- **Provided records**:

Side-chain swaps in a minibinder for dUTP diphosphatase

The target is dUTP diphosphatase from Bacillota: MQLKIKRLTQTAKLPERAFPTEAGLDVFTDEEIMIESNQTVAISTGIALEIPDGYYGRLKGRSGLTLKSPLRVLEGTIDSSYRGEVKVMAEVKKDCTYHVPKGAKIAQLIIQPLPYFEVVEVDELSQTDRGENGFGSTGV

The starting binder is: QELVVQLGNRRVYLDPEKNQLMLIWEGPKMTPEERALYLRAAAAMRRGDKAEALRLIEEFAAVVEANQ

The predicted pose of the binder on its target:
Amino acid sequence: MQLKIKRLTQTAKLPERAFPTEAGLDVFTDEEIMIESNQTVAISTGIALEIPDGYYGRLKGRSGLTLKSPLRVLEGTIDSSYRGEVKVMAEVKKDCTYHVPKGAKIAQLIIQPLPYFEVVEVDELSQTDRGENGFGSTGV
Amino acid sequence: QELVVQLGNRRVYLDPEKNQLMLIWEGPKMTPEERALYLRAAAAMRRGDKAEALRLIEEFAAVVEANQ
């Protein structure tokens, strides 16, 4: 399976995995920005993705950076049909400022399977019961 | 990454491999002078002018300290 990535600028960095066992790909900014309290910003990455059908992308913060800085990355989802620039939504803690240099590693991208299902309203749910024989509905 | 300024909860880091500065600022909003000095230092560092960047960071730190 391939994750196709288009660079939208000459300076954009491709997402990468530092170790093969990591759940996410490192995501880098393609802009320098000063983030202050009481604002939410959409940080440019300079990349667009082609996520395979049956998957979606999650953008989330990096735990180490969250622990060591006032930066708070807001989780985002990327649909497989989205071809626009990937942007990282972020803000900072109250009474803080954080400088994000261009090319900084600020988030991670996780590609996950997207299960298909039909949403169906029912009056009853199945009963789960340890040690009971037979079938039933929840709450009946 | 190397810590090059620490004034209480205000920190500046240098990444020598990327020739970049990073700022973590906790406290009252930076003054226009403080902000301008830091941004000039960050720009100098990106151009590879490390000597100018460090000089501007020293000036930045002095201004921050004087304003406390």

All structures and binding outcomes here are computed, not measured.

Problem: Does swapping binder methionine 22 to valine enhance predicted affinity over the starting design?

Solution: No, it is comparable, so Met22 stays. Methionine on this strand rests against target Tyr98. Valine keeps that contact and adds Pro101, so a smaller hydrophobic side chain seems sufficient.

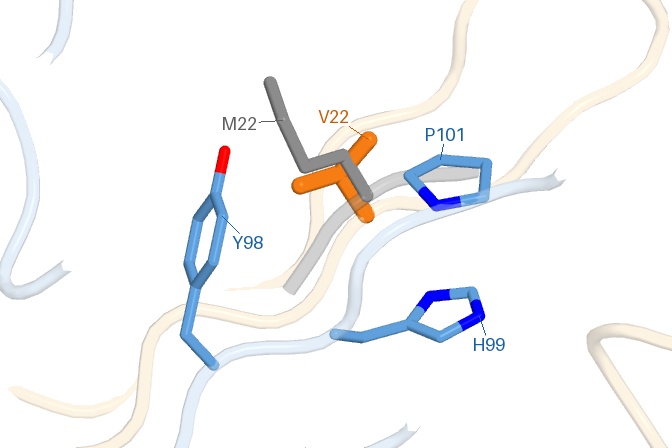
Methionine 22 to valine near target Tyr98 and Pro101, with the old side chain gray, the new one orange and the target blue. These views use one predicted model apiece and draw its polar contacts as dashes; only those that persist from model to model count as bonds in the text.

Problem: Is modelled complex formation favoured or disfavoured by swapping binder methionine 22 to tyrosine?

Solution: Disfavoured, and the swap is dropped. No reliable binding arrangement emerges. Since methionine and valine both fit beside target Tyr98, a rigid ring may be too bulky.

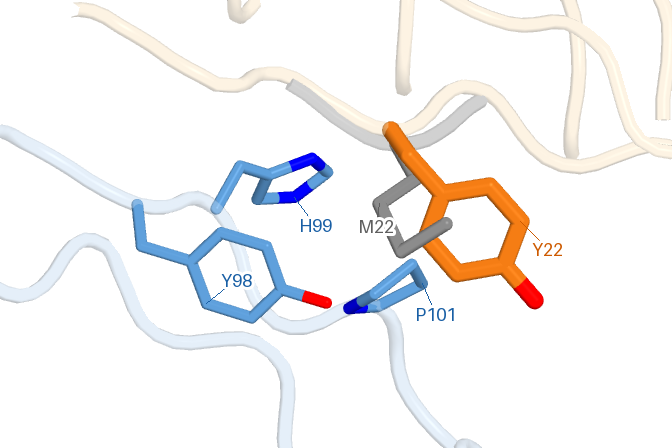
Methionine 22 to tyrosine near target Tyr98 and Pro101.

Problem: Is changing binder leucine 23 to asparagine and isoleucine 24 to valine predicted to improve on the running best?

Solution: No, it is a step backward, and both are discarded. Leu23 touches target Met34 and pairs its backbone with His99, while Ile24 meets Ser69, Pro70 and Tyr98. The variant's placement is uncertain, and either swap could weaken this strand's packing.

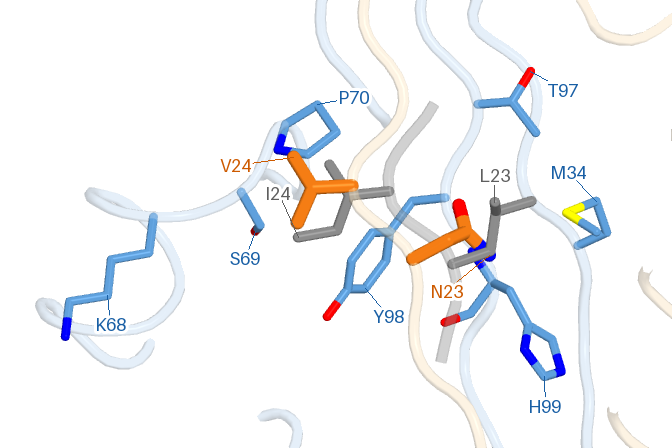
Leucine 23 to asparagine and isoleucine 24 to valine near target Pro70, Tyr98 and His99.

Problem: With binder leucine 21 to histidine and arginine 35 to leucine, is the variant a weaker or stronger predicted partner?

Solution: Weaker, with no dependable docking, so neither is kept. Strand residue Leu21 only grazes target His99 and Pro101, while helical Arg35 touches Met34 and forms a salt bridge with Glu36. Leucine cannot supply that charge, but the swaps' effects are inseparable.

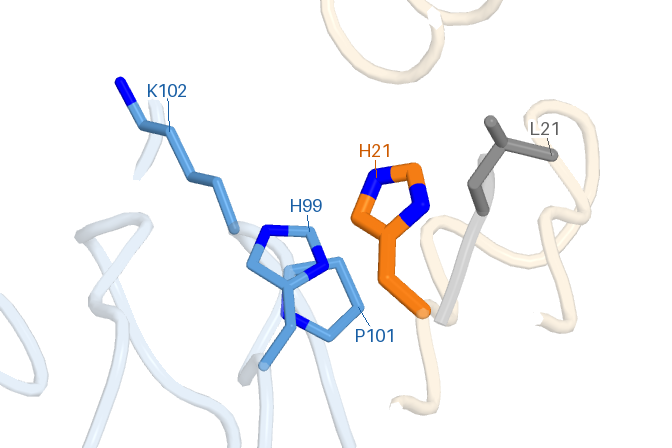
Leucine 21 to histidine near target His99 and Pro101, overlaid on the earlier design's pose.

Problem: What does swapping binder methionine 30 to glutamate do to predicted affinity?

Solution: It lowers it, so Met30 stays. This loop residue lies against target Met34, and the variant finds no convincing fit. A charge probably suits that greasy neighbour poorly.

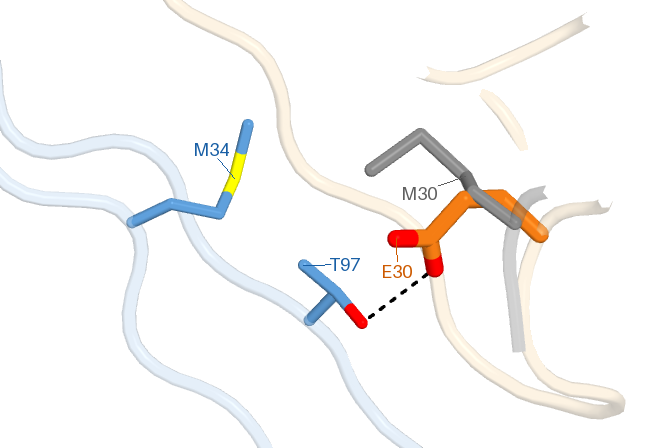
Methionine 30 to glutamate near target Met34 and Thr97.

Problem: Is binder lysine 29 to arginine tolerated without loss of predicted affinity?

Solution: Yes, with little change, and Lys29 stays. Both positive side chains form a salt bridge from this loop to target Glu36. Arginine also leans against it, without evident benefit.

- **Required action**: Return the material from the line containing "Solution: No, it is comparable, so" through the line containing "Problem: Is changing", exactly and in full, but without its pictures.

- **Output of the exercise**:
Solution: No, it is comparable, so Met22 stays. Methionine on this strand rests against target Tyr98. Valine keeps that contact and adds Pro101, so a smaller hydrophobic side chain seems sufficient.

Methionine 22 to valine near target Tyr98 and Pro101, with the old side chain gray, the new one orange and the target blue. These views use one predicted model apiece and draw its polar contacts as dashes; only those that persist from model to model count as bonds in the text.

Problem: Is modelled complex formation favoured or disfavoured by swapping binder methionine 22 to tyrosine?

Solution: Disfavoured, and the swap is dropped. No reliable binding arrangement emerges. Since methionine and valine both fit beside target Tyr98, a rigid ring may be too bulky.

Methionine 22 to tyrosine near target Tyr98 and Pro101.

Problem: Is changing binder leucine 23 to asparagine and isoleucine 24 to valine predicted to improve on the running best?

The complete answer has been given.